Byteland has n cities and m roads. Each road connects two cities bidirectionally. Your task is to find a route that starts from a city, visits at least one other city, and returns to the starting city. All roads on the route must be distinct.

Input:

  • First line: n (cities) and m (roads)
  • Next m lines: two integers a and b (road between cities a and b)

Output:

  • If a round trip exists: first line is the number of cities, second line is the route
  • If no round trip exists: print “IMPOSSIBLE”

Example:

Input:
5 6
1 3
1 2
5 3
1 5
2 4
4 5

Output:
4
3 5 1 3

Key Insight: Back Edge Detection

In an undirected graph, a cycle exists if and only if we encounter an already-visited node that is NOT our immediate parent during DFS.

Why parent check matters:

    1 --- 2          When at node 2, we see node 1 is visited.
                     But 1 is our parent (we came from 1).
                     This is NOT a cycle - just the edge we used!

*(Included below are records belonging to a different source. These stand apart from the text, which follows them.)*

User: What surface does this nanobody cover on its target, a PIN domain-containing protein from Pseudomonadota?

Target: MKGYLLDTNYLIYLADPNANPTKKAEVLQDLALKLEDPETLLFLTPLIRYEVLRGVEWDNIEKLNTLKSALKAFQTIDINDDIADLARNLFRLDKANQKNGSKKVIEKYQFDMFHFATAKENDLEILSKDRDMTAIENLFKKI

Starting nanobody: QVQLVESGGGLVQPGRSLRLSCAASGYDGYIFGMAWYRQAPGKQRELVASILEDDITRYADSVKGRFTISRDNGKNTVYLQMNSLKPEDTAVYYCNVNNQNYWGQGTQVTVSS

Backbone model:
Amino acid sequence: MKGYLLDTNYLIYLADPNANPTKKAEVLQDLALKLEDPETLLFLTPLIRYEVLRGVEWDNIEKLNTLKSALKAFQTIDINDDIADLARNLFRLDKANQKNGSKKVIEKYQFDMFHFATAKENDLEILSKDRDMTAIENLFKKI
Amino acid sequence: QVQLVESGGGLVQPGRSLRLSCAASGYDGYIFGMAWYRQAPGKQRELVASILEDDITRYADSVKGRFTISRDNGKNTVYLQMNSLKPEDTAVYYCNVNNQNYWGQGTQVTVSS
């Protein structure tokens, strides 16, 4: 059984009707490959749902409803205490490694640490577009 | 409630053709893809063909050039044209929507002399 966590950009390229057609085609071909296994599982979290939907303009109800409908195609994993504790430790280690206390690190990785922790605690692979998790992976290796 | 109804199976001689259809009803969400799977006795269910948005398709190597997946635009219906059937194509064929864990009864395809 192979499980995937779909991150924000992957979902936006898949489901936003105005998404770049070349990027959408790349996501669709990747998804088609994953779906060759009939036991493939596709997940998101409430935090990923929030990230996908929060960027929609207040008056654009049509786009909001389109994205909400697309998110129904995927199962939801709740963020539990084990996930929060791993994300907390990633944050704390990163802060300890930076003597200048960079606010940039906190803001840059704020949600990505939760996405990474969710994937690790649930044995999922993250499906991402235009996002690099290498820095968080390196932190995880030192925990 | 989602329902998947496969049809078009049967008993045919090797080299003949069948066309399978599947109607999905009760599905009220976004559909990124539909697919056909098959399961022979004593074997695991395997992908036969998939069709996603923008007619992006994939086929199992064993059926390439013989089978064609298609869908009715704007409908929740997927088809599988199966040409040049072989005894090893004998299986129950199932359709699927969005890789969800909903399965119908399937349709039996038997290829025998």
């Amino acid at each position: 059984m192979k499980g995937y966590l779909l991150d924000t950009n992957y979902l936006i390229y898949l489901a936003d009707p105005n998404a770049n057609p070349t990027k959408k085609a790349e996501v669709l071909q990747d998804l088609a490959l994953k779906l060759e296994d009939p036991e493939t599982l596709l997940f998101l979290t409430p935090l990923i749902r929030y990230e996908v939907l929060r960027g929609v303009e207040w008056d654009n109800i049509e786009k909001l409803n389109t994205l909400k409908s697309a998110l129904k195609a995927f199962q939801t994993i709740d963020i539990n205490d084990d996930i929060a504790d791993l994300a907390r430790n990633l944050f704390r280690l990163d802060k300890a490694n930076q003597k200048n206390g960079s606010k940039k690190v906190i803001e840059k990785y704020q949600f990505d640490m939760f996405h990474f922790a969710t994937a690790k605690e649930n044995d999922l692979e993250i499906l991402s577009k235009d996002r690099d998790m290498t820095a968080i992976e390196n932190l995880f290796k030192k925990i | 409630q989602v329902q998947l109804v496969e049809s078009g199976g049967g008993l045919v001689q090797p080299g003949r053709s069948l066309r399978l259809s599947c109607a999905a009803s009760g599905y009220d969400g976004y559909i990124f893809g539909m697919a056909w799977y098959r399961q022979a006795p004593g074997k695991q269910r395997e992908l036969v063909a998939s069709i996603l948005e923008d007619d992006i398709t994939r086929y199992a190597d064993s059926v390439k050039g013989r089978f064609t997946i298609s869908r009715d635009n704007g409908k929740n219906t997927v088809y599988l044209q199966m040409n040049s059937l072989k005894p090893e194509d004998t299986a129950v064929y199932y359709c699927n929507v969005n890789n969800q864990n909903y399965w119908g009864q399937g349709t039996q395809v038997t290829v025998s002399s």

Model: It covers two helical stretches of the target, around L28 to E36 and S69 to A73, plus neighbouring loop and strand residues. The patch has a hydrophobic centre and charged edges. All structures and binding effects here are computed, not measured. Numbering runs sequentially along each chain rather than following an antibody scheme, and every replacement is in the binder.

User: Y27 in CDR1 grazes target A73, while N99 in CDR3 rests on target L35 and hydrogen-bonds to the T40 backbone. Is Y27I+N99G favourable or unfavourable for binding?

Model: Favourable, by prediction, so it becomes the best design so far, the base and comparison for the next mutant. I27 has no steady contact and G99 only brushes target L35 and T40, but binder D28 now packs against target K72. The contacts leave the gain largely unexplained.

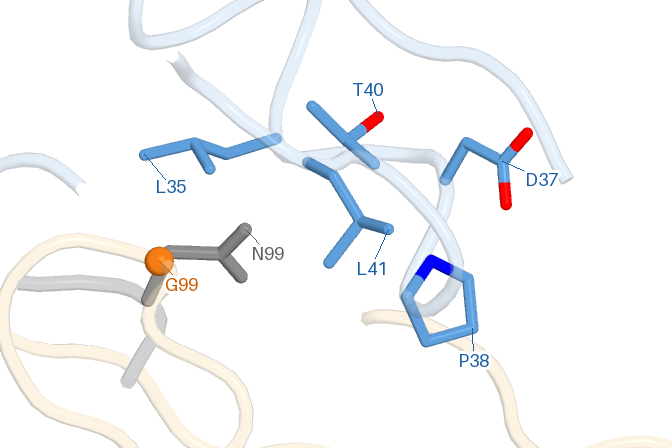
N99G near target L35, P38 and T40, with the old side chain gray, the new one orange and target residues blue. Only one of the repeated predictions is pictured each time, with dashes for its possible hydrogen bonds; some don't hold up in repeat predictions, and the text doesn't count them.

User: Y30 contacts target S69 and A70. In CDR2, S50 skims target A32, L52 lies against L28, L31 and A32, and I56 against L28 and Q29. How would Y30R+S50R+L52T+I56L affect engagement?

    1 --- 2          When at node 3, we see node 1 is visited.
     \   /           Node 1 is NOT our parent (parent is 2).
      \ /            This IS a cycle: 1 -> 2 -> 3 -> 1
       3

Key difference from directed graphs: In directed graphs, we use colors (white/gray/black) to detect back edges. In undirected graphs, we simply check if visited node != parent.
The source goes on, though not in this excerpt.